Lengkukup bukannya menjadi sosok yang membanggakan, tetapi dirinya justru menjadi korban cemoohan dan dianggap curang oleh orang tua anak-anaknya karena Lengkukup dapat dengan mudah mengalahkan musuh-musuhnya. Gianjoyo dan Kirana saat itu melihat Lengkukup dihina bahkan dikucilkan tidak terima atas perlakuan mereka.
“Anakmu tidak mungkin bisa menang, dia pasti curang!” Ucap Shuwan orang tua salah satu peserta.
“Benar, dia tidak mungkin jadi pemenang, anakku bahkan jauh lebih unggul” Sahut orang tua yang lain.
Gianjoyo yang saat itu menemani Lengkukup masih sedikit bersabar dan menahan emosi yang memuncak. Namun tiba-tiba Shuwan melempar Lengkukup dengan sebuah batu yang cukup besar, tetapi belum sempat batu itu mengenai Lengkukup batu itu ditebas oleh Lengkukup dan terbelah menjadi dua bagian.
“Kalian bisa lihat sendiri, anakku bisa melakukannya, kalian bisa bayankan jika batu itu kepala kalian” Gianjoyo berkata dengan nada datar. Beberapa dari mereka hanya bisa terdiam, tetapi tidak dengan Shuwan dirinya tidak terima atas perkataan Gianjoyo. Shuwan kemudian mencabut pedangnya dan menghunuskan pedangnya untuk membungkam Gianjoyo.
“Biadab, tunjukkan kemampuanmu!” Ucap Shuwan menyeringai.
“Lengkukup menjauh dari sini!” Seru Gianjoyo dengan amarah yang memuncak, berusaha menjauhkan anaknya.
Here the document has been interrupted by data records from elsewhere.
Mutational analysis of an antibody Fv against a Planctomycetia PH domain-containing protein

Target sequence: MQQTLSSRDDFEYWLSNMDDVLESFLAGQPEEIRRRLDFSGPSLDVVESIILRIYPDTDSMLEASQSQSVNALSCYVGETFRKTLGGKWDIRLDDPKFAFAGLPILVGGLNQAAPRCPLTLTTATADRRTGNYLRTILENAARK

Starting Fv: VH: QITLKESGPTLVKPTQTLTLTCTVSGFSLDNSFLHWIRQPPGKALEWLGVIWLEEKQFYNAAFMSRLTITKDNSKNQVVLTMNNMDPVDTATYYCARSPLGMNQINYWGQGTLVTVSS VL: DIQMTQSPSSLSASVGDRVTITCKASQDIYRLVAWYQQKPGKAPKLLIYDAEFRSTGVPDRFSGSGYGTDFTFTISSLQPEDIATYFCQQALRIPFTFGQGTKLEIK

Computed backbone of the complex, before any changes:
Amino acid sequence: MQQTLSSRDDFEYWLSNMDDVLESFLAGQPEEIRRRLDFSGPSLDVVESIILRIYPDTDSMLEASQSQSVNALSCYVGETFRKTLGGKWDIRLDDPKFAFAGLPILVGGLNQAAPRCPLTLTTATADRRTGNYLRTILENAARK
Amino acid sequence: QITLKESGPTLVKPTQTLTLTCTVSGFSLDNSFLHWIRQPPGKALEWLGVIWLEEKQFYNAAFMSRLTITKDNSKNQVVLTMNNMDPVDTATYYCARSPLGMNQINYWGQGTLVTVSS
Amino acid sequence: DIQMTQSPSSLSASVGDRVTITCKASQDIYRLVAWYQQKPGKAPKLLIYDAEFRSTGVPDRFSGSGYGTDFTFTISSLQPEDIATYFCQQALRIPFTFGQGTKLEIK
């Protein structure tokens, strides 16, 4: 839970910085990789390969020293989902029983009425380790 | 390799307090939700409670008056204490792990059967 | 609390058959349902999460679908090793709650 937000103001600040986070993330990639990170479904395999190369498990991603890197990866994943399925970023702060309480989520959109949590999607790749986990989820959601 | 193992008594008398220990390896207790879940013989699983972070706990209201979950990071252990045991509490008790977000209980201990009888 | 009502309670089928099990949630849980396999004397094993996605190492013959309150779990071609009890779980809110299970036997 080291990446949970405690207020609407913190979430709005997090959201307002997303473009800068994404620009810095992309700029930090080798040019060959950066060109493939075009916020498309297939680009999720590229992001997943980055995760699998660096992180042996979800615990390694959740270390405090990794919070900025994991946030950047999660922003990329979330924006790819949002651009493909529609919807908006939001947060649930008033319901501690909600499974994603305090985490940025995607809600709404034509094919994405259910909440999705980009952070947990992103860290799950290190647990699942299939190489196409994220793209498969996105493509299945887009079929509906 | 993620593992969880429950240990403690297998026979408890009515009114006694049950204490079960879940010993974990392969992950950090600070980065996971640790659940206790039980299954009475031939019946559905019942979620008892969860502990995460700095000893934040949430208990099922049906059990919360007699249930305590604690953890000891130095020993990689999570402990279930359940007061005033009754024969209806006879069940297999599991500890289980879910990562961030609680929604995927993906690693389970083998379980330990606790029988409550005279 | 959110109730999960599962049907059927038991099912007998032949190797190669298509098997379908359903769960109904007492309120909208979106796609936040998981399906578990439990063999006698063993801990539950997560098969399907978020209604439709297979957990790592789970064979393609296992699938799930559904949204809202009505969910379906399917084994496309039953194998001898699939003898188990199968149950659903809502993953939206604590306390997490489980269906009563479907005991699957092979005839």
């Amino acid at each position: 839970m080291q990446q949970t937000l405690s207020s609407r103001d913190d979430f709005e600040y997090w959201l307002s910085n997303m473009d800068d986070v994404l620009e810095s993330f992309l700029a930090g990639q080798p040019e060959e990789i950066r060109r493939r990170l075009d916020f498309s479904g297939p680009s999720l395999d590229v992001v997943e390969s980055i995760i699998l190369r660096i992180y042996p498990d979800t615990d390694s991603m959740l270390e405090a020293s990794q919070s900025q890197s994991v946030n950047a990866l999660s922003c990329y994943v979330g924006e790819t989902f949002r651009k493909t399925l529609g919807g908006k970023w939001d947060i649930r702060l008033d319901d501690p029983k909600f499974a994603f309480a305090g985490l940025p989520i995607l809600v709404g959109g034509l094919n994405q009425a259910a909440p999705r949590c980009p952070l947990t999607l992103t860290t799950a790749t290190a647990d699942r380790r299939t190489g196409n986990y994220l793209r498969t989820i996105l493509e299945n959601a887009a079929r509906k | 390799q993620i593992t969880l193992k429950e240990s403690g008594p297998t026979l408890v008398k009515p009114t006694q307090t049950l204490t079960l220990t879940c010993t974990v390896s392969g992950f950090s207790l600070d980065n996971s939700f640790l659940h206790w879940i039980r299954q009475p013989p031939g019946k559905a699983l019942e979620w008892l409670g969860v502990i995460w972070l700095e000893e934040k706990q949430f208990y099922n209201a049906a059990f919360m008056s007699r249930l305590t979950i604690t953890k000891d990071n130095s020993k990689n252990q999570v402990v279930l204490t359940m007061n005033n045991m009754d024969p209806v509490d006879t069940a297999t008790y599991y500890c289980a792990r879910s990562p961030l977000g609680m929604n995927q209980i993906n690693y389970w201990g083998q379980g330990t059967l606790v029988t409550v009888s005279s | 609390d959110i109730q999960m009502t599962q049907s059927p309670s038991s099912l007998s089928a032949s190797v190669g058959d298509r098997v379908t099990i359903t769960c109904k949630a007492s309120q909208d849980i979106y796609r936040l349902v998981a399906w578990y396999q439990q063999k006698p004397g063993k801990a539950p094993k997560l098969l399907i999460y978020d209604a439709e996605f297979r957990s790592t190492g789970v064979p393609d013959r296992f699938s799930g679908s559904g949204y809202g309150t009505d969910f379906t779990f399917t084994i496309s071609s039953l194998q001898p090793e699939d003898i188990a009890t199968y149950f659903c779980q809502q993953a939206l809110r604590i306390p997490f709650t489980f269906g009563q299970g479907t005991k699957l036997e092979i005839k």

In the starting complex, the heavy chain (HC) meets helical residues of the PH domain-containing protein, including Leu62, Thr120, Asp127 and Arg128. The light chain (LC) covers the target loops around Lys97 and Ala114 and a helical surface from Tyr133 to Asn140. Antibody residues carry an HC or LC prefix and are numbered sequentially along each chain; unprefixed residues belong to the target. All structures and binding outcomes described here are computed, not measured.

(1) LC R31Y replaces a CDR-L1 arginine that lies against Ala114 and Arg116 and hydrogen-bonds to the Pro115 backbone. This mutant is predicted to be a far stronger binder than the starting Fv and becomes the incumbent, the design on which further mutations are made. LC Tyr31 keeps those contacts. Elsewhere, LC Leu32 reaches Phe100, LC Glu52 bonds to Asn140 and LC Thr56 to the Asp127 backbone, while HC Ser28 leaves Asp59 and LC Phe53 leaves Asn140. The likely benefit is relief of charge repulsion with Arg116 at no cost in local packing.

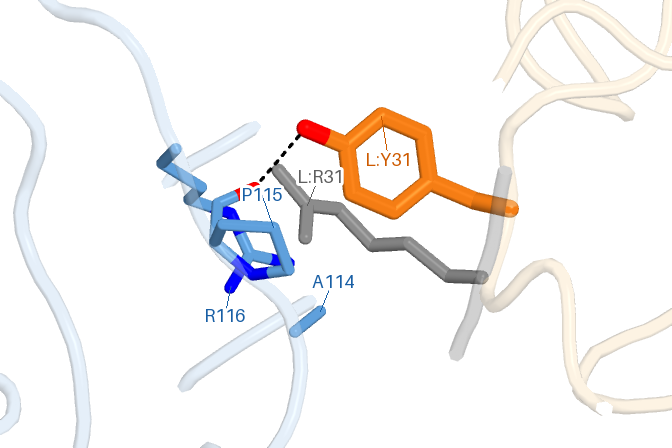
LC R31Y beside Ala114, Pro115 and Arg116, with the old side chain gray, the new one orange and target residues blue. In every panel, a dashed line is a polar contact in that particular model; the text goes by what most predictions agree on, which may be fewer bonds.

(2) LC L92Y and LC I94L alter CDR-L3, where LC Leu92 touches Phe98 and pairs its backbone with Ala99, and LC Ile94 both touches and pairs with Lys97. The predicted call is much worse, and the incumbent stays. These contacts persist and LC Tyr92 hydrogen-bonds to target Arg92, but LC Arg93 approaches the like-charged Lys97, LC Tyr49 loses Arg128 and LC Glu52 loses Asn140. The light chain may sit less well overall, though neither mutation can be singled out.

Lengkukup seolah mengerti dan dengan cepat menjauh dari tempat pertarungan itu, orang yang tidak bersangkutan segera memberi ruang tanpa berusaha melerai pertarungan yang segera terjadi. Dengan tangan yang memegang pedang, Shuwan langsung menghunuskannya tepat kearah wajah Gianjoyo namun dengan cepat pedang itu seketika ditangkis olehnya.
Pertarungan tidak dapat dihindari, Gianjoyo lantas menendang tepat kearah dada Shuwan, tendangan yang begitu mendadak sehingga Shuwan tidak dapat menghindarinya tepat waktu. Shuwan terpental kebelakang dan memuntahkan darah segar dari mulutnya. Seketika itu juga Gianjoyo dengan cepat menghunuskan pedangnya kearah Shuwan yang masih menghela nafas. Dalam beberapa tarikan nafas, pedang Gianjoyo hendak mengenai tubuh Shuwan, namun dari arah selatan melesat sebuah panah yang membuat pedang Gianjoyo terlepas dari tangannya.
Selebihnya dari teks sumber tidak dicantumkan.